■ TASK OBJECTIVE
Only the lines with the string "lost" are needed; return each of them from the entries below.

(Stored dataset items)
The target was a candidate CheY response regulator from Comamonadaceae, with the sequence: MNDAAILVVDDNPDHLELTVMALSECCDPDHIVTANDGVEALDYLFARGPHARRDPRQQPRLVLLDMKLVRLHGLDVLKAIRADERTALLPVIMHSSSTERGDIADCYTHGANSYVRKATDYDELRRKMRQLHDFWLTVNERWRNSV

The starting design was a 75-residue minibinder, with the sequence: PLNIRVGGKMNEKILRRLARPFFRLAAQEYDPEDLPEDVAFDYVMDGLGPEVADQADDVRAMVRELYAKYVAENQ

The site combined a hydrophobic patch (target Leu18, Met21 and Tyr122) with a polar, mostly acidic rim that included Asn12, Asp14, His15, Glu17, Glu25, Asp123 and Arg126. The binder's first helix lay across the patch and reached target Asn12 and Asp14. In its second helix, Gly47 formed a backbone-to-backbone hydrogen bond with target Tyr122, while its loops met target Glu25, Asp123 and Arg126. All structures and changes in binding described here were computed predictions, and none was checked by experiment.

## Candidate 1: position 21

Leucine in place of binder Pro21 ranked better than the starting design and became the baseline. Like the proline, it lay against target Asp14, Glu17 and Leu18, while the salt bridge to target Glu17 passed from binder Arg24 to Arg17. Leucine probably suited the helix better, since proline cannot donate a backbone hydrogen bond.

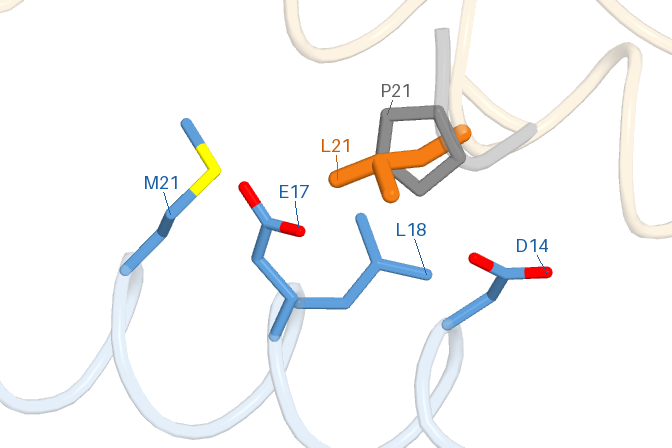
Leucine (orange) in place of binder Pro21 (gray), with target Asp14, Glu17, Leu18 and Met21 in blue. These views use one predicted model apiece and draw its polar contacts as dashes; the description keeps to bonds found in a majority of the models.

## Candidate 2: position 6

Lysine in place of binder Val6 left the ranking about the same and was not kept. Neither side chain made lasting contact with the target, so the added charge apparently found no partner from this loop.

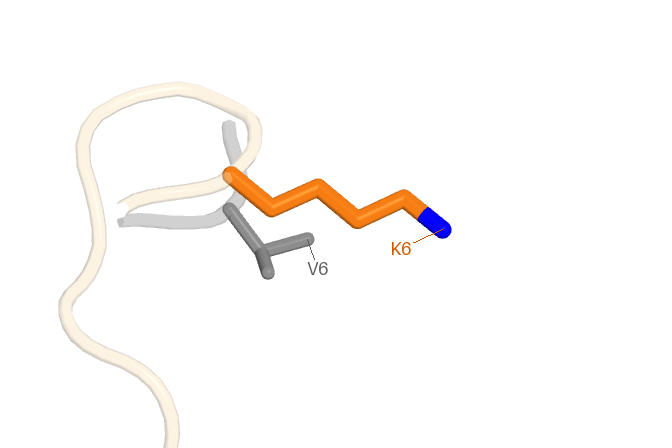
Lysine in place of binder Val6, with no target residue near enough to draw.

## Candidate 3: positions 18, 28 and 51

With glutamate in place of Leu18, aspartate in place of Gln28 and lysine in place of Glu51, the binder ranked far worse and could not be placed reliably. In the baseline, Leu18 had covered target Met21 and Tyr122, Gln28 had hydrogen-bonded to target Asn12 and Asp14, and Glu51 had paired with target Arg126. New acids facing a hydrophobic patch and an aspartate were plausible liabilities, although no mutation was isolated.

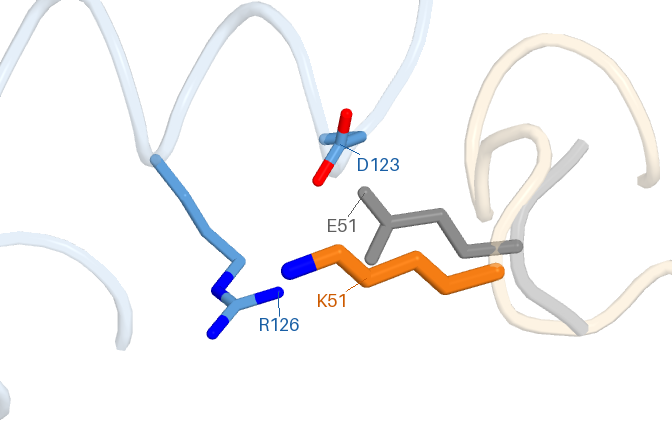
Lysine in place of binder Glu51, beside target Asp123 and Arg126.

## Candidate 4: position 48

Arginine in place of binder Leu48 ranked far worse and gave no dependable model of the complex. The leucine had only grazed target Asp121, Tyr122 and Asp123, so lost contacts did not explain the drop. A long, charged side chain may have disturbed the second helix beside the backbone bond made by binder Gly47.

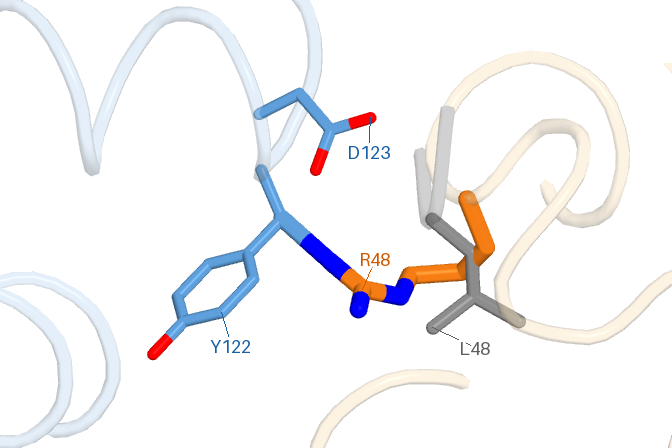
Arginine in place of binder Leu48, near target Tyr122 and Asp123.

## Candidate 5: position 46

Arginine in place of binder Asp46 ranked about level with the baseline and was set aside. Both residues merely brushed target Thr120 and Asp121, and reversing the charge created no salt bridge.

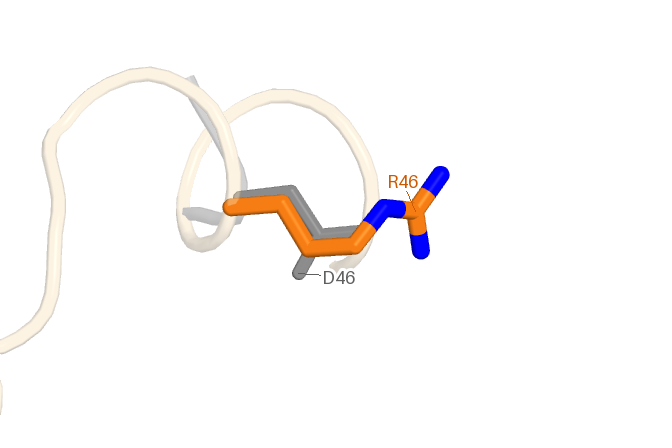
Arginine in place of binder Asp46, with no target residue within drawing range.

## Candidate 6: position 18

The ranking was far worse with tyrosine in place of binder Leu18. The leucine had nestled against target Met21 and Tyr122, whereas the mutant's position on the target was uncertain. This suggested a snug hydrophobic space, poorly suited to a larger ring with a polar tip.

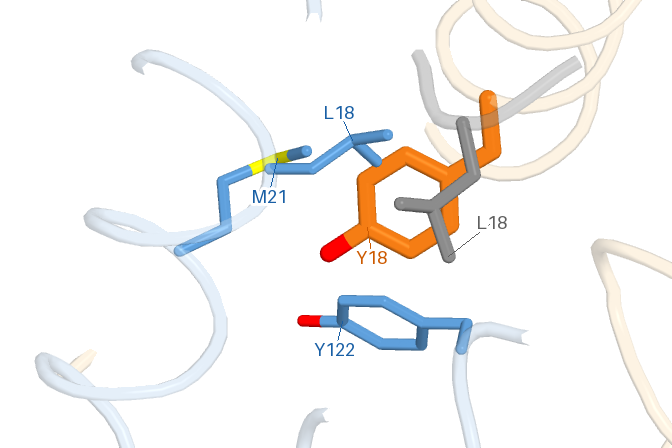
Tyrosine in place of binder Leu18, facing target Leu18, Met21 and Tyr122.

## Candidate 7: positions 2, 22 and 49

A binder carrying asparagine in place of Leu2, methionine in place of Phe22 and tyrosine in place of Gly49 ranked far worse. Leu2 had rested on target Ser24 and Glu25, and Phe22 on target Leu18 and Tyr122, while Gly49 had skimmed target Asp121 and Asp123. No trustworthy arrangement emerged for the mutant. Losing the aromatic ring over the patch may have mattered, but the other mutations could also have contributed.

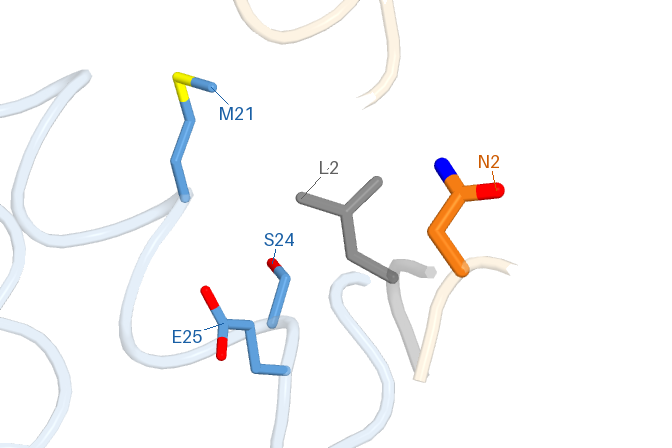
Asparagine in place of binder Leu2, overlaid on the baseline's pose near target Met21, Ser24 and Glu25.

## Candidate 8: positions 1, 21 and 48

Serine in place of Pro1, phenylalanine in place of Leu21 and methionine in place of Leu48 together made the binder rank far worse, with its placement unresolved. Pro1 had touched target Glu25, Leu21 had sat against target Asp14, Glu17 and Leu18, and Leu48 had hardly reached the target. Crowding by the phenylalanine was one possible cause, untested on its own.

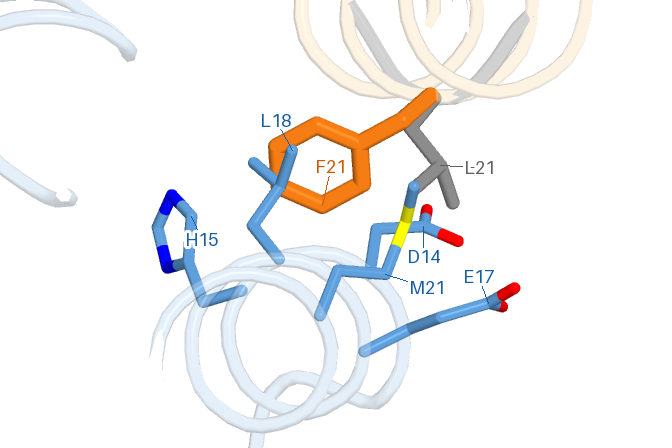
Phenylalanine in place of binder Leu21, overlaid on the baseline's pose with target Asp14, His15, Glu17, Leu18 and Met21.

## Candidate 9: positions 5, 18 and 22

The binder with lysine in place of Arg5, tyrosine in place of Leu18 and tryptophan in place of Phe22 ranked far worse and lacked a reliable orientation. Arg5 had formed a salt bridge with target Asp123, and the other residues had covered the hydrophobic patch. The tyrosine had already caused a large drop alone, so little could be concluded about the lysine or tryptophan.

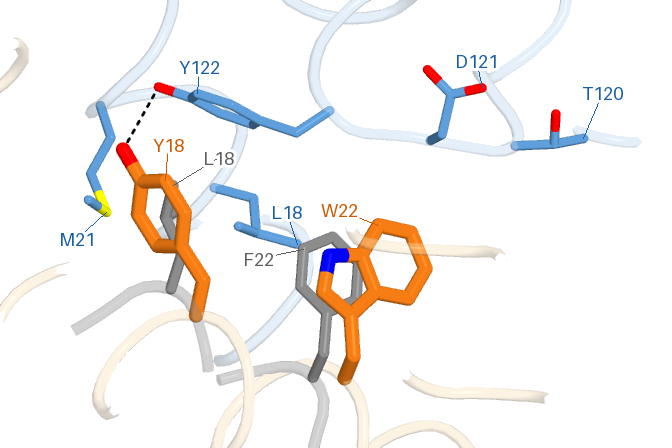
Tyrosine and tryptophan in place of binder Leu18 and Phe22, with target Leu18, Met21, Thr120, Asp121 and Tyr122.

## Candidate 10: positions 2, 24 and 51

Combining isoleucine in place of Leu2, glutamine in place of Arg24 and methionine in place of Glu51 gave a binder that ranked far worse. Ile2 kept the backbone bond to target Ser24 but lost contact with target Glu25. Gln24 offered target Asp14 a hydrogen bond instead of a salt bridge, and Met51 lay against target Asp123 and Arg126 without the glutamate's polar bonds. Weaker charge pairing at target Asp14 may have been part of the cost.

■ EXERCISE OUTPUT
Arginine in place of binder Leu48 ranked far worse and gave no dependable model of the complex. The leucine had only grazed target Asp121, Tyr122 and Asp123, so lost contacts did not explain the drop. A long, charged side chain may have disturbed the second helix beside the backbone bond made by binder Gly47.
Combining isoleucine in place of Leu2, glutamine in place of Arg24 and methionine in place of Glu51 gave a binder that ranked far worse. Ile2 kept the backbone bond to target Ser24 but lost contact with target Glu25. Gln24 offered target Asp14 a hydrogen bond instead of a salt bridge, and Met51 lay against target Asp123 and Arg126 without the glutamate's polar bonds. Weaker charge pairing at target Asp14 may have been part of the cost.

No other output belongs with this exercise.